20. Романтический фатализм позволяет нам уйти от невыносимой мысли о том, что потребность любить всегда предшествует нашей любви к кому-то конкретному. Наш выбор партнера всегда происходит в кругу тех, кого нам выпало встретить, и если предположить, что этот круг иной, иные рейсы, иная историческая эпоха или обстоятельства, тогда той, кого бы я полюбил, вообще могла не быть Хлоя — вывод, который я был не в состоянии сделать теперь, когда уже начал любить именно ее. Моя изначальная ошибка состояла в том, что я принял неизбежность любви за неизбежность полюбить данного человека. Заблуждением было думать, что именно Хлоя, а не любовь вообще предназначалась мне судьбой.

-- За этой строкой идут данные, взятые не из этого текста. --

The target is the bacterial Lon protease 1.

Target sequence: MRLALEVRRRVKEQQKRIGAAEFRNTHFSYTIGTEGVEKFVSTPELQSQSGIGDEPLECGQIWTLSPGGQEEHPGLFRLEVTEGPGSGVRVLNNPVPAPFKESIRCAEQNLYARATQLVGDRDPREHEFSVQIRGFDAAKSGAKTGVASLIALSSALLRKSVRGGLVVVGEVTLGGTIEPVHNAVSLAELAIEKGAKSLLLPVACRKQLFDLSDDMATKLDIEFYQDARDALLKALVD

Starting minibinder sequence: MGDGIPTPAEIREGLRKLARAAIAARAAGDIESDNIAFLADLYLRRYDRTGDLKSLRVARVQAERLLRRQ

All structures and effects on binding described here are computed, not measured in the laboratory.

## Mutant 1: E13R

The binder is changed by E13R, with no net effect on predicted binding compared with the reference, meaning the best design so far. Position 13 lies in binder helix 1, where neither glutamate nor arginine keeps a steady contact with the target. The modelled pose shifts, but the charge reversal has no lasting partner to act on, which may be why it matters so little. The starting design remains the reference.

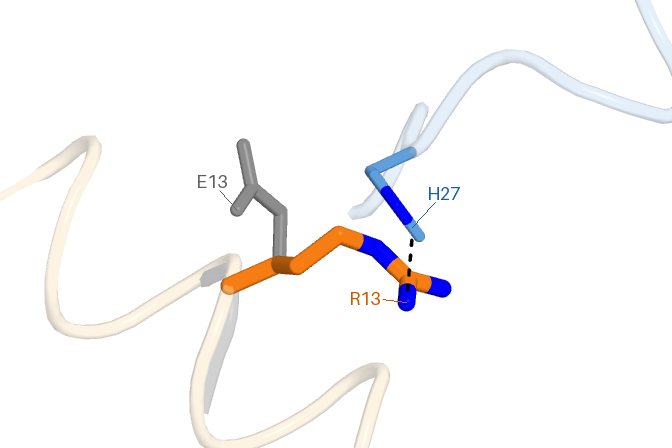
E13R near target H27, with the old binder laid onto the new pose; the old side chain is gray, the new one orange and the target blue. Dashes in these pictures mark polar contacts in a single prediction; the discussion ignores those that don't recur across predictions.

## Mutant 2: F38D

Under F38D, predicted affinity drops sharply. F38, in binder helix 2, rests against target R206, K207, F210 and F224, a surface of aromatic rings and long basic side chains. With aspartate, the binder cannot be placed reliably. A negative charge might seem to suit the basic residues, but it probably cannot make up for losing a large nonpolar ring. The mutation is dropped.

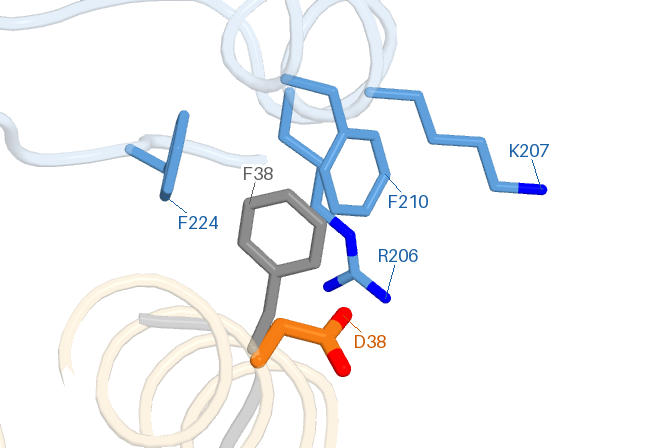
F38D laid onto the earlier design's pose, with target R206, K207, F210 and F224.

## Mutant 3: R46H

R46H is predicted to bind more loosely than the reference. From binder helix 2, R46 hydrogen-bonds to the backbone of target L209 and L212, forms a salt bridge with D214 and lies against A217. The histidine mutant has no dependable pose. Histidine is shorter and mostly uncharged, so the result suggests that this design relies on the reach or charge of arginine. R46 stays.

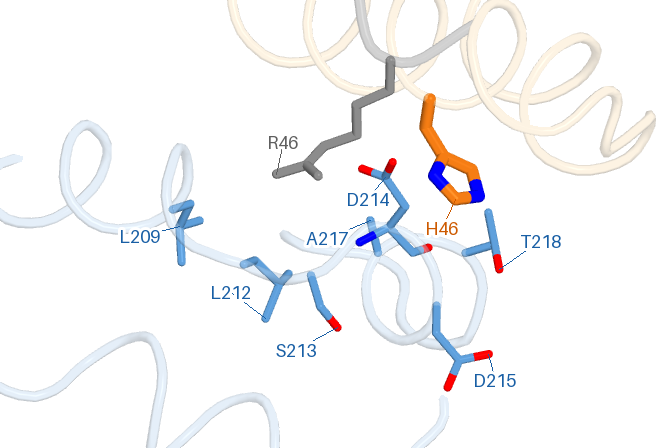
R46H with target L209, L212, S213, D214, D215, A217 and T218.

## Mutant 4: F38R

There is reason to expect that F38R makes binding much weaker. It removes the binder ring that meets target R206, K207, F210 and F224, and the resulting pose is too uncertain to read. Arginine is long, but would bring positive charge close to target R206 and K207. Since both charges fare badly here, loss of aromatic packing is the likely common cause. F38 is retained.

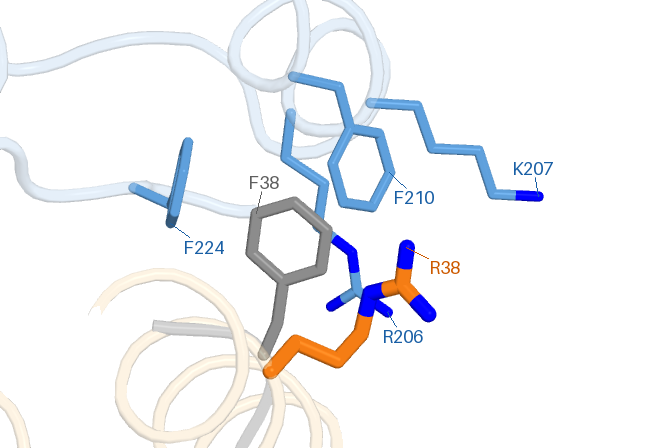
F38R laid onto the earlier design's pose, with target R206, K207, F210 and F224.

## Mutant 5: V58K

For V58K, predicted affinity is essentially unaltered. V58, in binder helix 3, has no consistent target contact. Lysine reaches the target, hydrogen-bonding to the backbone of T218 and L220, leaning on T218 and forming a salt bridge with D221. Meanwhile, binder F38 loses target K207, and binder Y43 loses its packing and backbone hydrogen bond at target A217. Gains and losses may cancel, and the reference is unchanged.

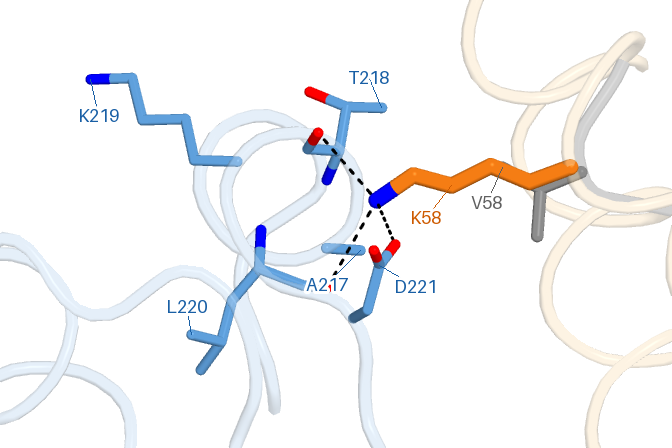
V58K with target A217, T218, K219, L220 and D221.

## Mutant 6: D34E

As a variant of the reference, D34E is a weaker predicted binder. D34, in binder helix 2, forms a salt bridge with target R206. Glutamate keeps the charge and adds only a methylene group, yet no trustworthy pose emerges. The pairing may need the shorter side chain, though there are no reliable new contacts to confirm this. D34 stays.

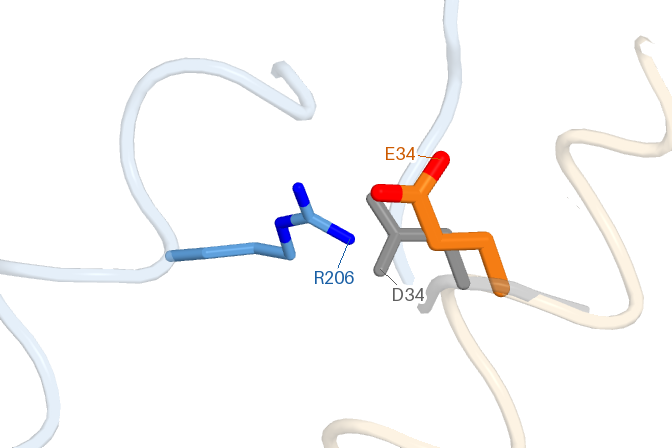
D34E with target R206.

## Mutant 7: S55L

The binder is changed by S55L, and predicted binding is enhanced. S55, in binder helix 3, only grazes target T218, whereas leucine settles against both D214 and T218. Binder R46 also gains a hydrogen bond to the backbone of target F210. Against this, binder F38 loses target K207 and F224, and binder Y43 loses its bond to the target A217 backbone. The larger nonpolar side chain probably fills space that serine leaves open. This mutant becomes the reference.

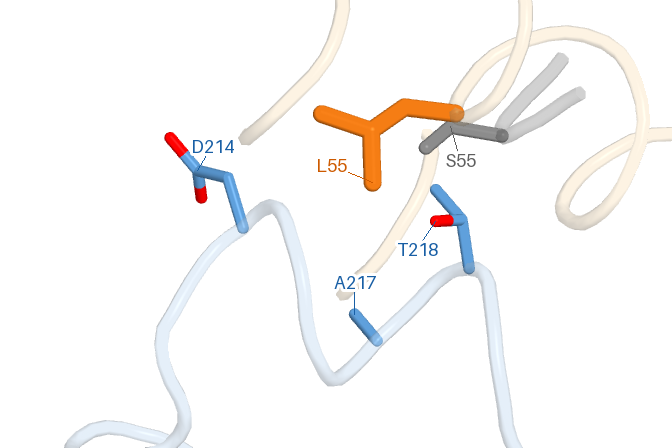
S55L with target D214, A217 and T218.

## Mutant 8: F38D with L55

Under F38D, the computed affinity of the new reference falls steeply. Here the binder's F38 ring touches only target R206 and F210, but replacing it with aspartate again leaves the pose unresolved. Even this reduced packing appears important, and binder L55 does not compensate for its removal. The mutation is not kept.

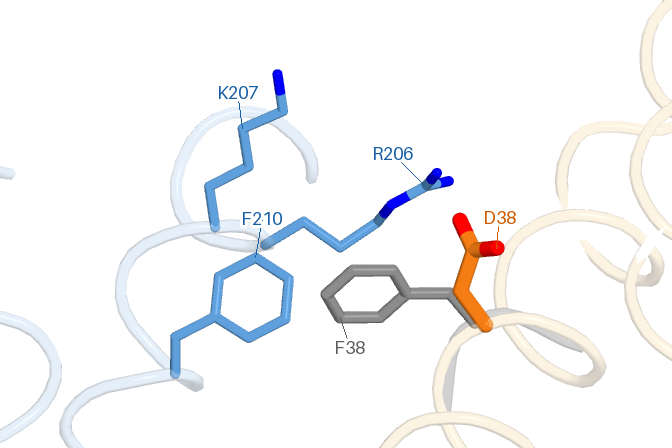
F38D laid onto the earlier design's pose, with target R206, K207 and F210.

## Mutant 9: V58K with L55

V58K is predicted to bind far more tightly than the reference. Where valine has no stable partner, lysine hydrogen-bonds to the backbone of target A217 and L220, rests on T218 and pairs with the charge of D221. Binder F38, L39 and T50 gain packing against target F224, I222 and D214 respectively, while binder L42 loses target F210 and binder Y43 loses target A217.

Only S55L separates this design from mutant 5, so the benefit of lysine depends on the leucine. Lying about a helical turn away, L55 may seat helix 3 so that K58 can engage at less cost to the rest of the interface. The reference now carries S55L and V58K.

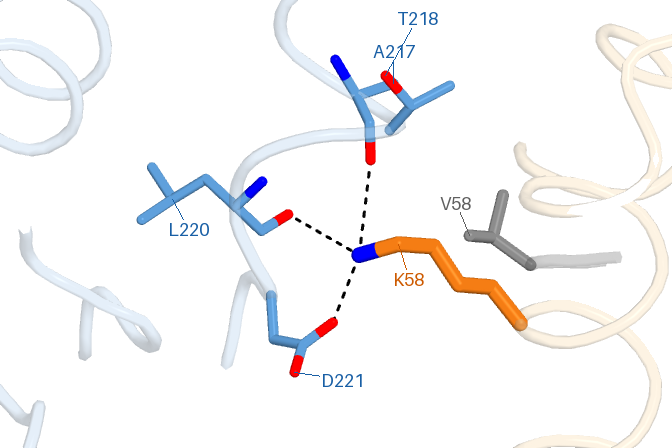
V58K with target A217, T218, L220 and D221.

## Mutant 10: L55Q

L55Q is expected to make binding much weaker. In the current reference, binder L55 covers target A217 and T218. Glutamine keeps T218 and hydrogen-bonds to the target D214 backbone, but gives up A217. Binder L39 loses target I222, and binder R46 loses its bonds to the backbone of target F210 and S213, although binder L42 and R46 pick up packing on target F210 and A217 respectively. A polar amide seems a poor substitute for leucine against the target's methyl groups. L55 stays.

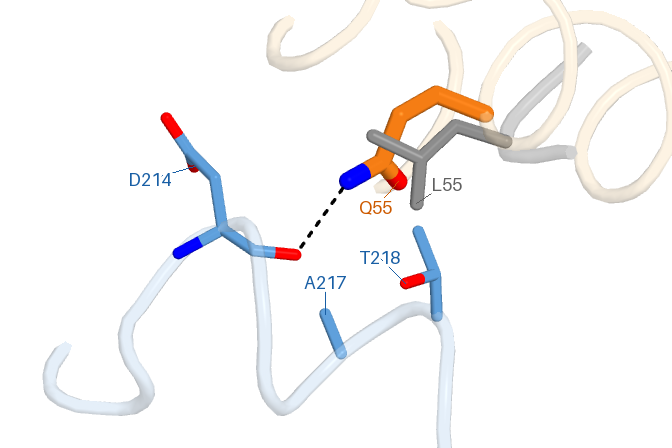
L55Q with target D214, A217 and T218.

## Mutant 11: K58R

21. Моя фаталистическая интерпретация начала нашего романа, впрочем, служила доказательством по меньшей мере одной вещи: что я полюбил Хлою. Тот момент, когда бы я ощутил, что наша встреча или невстреча была в конечном счете чистой случайностью, всего только одним шансом из 5840,82, должен был стать моментом, когда я перестал бы чувствовать абсолютную потребность в жизни с ней, а значит, перестал бы любить ее.

ГЛАВА ВТОРАЯ

ИДЕАЛИЗАЦИЯ

1. «Видеть людей насквозь так легко, и это ни к чему вас не ведет», — заметил как-то Элиас Канетти[3], рассуждая о том, как мы умеем без труда и одновременно без всякой пользы находить недостатки в других. Не потому ли, хотя бы отчасти, мы влюбляемся, чтобы хоть на мгновение перестать видеть людей насквозь, пусть ценой временного самоослепления? Если цинизм и любовь находятся в противоположных частях спектра, не влюбляемся ли мы иногда с тем, чтобы уйти от обессиливающего цинизма, к которому мы склонны? Не содержится ли в каждом coup de foudre[4] своего рода намеренного преувеличения достоинств предмета, — преувеличения, отвлекающего нас от разочарования, поскольку все наши силы сосредоточены на данном лице, в которое мы на краткий и чудесный миг готовы поверить?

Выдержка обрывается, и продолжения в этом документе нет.